Does it really make sense for you to spend over a $1,000 on an iPad Pro when you could just as well buy a Surface Pro 4 or a well-specced PC/MacBook for the same price? With productivity in mind, the latter not only offer a more robust set of features but also a far more mature ecosystem.
Apart from drawing, the iPad Pro offers no substantial advantages to professionals over a proper PC or, in fact, even a normal iPad. The larger screen is obviously useful but that will probably end up being a personal preference. On the other hand, any of the dozen other Windows-powered 2-in-1's that have been announced in just the last 6 months can offer so much more, from the millions of desktop applications, to the flexibility of being able to choose from fully fledged x86 apps and Windows Store apps. Apple has made a 2-in-1 device but its OS is still heavily leaning to one of those sides. It is, in essence, a reflection of precisely the same quagmire that Microsoft found itself in when they first announced the Surface line.

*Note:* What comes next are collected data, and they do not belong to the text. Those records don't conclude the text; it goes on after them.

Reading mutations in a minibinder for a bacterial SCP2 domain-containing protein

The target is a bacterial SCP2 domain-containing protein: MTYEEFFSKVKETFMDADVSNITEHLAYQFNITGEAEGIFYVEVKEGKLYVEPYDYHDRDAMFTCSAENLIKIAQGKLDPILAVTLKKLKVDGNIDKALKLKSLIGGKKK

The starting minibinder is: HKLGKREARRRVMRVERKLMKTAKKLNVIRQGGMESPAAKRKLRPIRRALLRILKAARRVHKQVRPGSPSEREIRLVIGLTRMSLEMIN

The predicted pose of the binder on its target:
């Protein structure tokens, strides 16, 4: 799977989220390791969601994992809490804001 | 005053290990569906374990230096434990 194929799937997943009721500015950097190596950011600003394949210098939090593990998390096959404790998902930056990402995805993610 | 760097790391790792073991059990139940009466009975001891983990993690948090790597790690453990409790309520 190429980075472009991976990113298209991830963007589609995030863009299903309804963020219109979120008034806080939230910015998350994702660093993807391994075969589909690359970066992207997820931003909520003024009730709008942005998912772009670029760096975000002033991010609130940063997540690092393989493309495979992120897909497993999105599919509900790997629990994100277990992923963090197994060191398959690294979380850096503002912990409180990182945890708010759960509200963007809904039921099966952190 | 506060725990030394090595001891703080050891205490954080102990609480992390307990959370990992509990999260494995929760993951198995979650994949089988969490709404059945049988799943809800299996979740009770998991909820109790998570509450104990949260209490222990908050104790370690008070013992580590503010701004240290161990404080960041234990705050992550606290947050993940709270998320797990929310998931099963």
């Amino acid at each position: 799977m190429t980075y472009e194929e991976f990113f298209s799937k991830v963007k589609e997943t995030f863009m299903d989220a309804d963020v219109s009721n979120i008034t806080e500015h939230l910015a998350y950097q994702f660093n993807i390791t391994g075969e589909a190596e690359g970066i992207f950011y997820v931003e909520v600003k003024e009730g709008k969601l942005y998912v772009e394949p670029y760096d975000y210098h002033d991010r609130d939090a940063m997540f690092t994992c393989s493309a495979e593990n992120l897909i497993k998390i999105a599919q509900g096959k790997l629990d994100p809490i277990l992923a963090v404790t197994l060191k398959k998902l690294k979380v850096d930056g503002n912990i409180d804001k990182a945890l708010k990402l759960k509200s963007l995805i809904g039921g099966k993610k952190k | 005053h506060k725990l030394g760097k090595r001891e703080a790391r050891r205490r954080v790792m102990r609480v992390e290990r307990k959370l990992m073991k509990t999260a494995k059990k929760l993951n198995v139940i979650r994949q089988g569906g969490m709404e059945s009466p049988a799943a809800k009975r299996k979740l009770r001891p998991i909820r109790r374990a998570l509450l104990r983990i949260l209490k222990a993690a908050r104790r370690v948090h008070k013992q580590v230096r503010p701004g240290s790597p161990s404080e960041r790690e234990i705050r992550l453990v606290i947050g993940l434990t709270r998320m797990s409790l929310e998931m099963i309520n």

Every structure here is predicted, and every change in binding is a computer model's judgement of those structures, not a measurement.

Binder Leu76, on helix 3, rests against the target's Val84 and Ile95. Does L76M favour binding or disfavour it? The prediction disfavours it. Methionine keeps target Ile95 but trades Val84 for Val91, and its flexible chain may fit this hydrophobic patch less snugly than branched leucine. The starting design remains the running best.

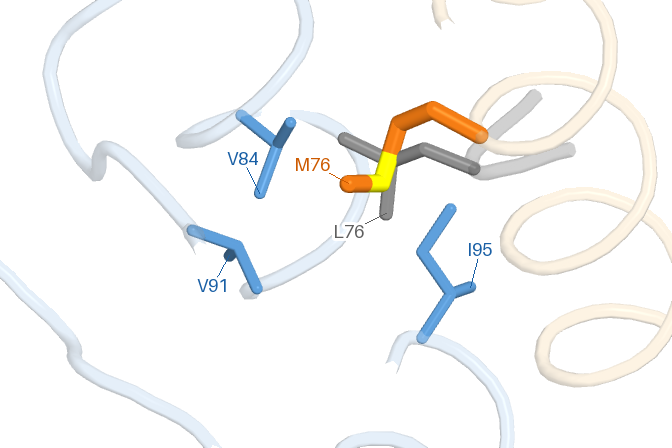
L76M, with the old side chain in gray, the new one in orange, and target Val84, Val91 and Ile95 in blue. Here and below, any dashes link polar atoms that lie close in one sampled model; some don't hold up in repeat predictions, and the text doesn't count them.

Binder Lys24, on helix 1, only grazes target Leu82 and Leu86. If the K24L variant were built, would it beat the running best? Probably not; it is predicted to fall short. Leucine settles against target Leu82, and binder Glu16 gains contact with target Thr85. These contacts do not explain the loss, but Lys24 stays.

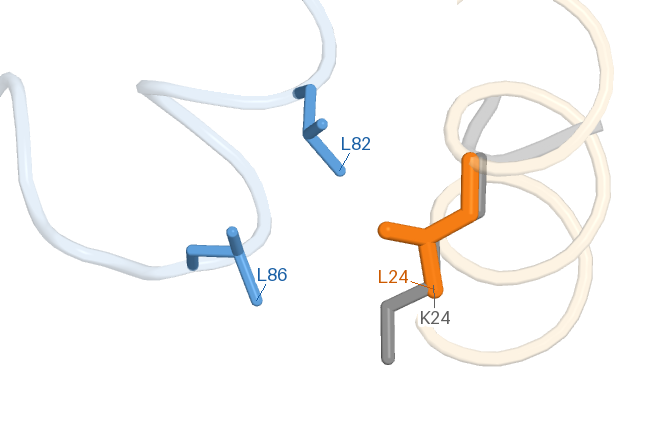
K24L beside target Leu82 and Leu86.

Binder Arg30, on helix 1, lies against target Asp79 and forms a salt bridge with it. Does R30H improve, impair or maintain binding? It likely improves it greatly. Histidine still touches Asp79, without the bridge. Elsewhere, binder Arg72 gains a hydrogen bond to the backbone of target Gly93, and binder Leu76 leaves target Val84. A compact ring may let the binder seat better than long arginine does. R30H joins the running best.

Arguing for - what is essentially - a glorified tablet being able to mimic a PC makes Cook look shortsighted; as the only way that would be possible, is if the person was already satisfied with the normal iPad; because disregarding the niche of pen input, not much has changed and one device is simply the other, stretched out a bit.
The conclusion of this piece brings me back to a phrase I've used quite a few times now: "not so much." What benefits does an iPad Pro bring to a content creator over a regular iPad? What does it give to a movie maker that a similarly priced Windows-powered 2-in-1 can't? Not so much.